TASK INSTRUCTIONS:
Exactly as written and without the pictures, output the entries below.

___ RECORDS SUPPLIED

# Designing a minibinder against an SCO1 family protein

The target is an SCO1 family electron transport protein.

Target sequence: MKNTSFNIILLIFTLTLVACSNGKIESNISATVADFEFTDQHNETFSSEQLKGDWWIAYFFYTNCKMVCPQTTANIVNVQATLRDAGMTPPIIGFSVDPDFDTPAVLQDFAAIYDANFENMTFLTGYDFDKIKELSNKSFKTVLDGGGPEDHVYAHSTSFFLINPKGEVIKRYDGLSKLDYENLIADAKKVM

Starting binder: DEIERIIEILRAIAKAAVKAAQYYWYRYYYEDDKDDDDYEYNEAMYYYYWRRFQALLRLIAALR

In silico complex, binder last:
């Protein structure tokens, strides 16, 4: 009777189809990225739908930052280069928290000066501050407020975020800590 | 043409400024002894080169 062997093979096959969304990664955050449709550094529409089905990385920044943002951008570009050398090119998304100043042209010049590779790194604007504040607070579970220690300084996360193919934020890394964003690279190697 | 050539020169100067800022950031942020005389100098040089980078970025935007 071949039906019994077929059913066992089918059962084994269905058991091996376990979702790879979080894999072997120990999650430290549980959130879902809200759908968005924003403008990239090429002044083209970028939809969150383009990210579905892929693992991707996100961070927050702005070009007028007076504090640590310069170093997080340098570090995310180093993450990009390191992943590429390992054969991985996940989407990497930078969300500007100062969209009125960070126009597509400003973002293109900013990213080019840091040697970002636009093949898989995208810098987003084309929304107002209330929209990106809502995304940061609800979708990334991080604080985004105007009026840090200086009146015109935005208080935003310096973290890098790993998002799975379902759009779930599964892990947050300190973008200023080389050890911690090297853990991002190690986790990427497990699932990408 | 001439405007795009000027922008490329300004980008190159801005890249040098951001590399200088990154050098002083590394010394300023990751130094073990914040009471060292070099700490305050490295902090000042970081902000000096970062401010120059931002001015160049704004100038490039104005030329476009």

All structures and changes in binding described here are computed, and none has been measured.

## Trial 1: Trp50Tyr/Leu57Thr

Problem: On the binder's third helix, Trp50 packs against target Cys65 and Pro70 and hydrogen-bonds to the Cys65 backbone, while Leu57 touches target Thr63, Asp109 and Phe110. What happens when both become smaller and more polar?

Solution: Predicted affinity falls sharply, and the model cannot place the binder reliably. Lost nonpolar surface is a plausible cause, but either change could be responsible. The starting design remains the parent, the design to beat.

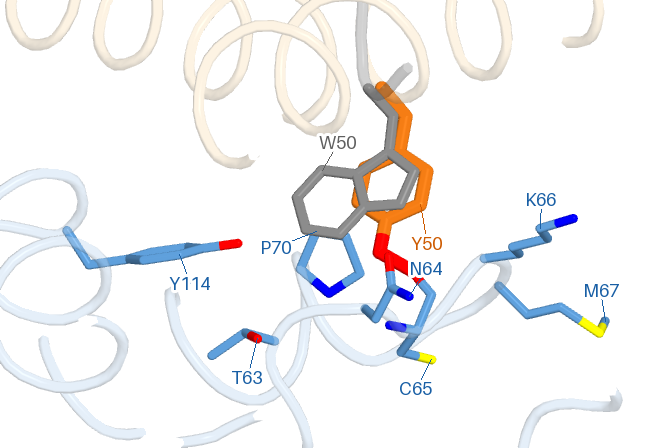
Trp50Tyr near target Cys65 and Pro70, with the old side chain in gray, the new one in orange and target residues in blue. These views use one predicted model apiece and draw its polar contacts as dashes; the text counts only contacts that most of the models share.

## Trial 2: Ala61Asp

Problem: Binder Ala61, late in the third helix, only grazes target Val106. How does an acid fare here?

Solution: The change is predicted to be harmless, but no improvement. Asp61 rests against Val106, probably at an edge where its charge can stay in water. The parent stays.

______

OUTPUT OF THE TASK:
# Designing a minibinder against an SCO1 family protein

The target is an SCO1 family electron transport protein.

Target sequence: MKNTSFNIILLIFTLTLVACSNGKIESNISATVADFEFTDQHNETFSSEQLKGDWWIAYFFYTNCKMVCPQTTANIVNVQATLRDAGMTPPIIGFSVDPDFDTPAVLQDFAAIYDANFENMTFLTGYDFDKIKELSNKSFKTVLDGGGPEDHVYAHSTSFFLINPKGEVIKRYDGLSKLDYENLIADAKKVM

Starting binder: DEIERIIEILRAIAKAAVKAAQYYWYRYYYEDDKDDDDYEYNEAMYYYYWRRFQALLRLIAALR

In silico complex, binder last:
């Protein structure tokens, strides 16, 4: 009777189809990225739908930052280069928290000066501050407020975020800590 | 043409400024002894080169 062997093979096959969304990664955050449709550094529409089905990385920044943002951008570009050398090119998304100043042209010049590779790194604007504040607070579970220690300084996360193919934020890394964003690279190697 | 050539020169100067800022950031942020005389100098040089980078970025935007 071949039906019994077929059913066992089918059962084994269905058991091996376990979702790879979080894999072997120990999650430290549980959130879902809200759908968005924003403008990239090429002044083209970028939809969150383009990210579905892929693992991707996100961070927050702005070009007028007076504090640590310069170093997080340098570090995310180093993450990009390191992943590429390992054969991985996940989407990497930078969300500007100062969209009125960070126009597509400003973002293109900013990213080019840091040697970002636009093949898989995208810098987003084309929304107002209330929209990106809502995304940061609800979708990334991080604080985004105007009026840090200086009146015109935005208080935003310096973290890098790993998002799975379902759009779930599964892990947050300190973008200023080389050890911690090297853990991002190690986790990427497990699932990408 | 001439405007795009000027922008490329300004980008190159801005890249040098951001590399200088990154050098002083590394010394300023990751130094073990914040009471060292070099700490305050490295902090000042970081902000000096970062401010120059931002001015160049704004100038490039104005030329476009």

All structures and changes in binding described here are computed, and none has been measured.

## Trial 1: Trp50Tyr/Leu57Thr

Problem: On the binder's third helix, Trp50 packs against target Cys65 and Pro70 and hydrogen-bonds to the Cys65 backbone, while Leu57 touches target Thr63, Asp109 and Phe110. What happens when both become smaller and more polar?

Solution: Predicted affinity falls sharply, and the model cannot place the binder reliably. Lost nonpolar surface is a plausible cause, but either change could be responsible. The starting design remains the parent, the design to beat.

Trp50Tyr near target Cys65 and Pro70, with the old side chain in gray, the new one in orange and target residues in blue. These views use one predicted model apiece and draw its polar contacts as dashes; the text counts only contacts that most of the models share.

## Trial 2: Ala61Asp

Problem: Binder Ala61, late in the third helix, only grazes target Val106. How does an acid fare here?

Solution: The change is predicted to be harmless, but no improvement. Asp61 rests against Val106, probably at an edge where its charge can stay in water. The parent stays.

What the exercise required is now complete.